■ **Directions**
In the entries below, find the line containing "Nothing here is", then copy it and every later line exactly, ending with the last line.

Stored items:
=== Section Start ===

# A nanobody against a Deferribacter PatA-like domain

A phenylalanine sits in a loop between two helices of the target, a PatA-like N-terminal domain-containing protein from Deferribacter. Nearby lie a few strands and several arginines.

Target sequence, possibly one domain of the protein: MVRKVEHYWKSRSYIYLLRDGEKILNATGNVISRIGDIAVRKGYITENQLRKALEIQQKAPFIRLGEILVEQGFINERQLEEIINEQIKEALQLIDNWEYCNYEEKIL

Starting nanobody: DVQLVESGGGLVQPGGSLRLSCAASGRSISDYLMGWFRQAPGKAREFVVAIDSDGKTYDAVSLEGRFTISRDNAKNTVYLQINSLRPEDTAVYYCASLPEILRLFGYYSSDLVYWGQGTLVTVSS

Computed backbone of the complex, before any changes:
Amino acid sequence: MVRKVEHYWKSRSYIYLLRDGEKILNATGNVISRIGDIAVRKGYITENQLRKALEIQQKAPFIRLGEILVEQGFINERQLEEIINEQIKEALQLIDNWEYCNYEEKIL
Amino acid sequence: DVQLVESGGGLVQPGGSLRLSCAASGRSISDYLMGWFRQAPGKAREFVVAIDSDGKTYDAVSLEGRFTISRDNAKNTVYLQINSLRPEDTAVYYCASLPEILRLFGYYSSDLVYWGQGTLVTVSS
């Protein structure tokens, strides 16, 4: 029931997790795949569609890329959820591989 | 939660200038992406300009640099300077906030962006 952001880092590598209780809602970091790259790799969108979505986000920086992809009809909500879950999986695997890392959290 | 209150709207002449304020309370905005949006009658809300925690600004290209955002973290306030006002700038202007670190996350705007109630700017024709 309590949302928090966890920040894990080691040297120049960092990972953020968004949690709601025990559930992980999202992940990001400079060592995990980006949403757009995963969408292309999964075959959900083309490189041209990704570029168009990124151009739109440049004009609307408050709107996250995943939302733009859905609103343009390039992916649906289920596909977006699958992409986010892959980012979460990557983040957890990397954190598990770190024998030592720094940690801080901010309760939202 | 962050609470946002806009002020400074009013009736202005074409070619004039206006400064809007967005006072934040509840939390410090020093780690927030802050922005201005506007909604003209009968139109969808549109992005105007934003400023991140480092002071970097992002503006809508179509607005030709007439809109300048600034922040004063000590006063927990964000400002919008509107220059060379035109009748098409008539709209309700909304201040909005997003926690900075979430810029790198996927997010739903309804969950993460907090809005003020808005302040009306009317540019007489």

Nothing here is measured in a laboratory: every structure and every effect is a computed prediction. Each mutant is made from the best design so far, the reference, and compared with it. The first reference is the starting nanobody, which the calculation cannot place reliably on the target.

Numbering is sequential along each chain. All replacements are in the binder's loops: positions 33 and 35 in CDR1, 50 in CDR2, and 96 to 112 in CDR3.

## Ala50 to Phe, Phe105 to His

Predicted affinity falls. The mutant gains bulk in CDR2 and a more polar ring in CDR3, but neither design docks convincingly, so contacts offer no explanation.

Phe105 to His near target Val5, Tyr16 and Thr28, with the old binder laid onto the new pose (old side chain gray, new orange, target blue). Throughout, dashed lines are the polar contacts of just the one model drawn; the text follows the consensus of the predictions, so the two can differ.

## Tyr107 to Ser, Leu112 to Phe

=== Section End ===

■ **Completed task**
Nothing here is measured in a laboratory: every structure and every effect is a computed prediction. Each mutant is made from the best design so far, the reference, and compared with it. The first reference is the starting nanobody, which the calculation cannot place reliably on the target.

Numbering is sequential along each chain. All replacements are in the binder's loops: positions 33 and 35 in CDR1, 50 in CDR2, and 96 to 112 in CDR3.

## Ala50 to Phe, Phe105 to His

Predicted affinity falls. The mutant gains bulk in CDR2 and a more polar ring in CDR3, but neither design docks convincingly, so contacts offer no explanation.

Phe105 to His near target Val5, Tyr16 and Thr28, with the old binder laid onto the new pose (old side chain gray, new orange, target blue). Throughout, dashed lines are the polar contacts of just the one model drawn; the text follows the consensus of the predictions, so the two can differ.

## Tyr107 to Ser, Leu112 to Phe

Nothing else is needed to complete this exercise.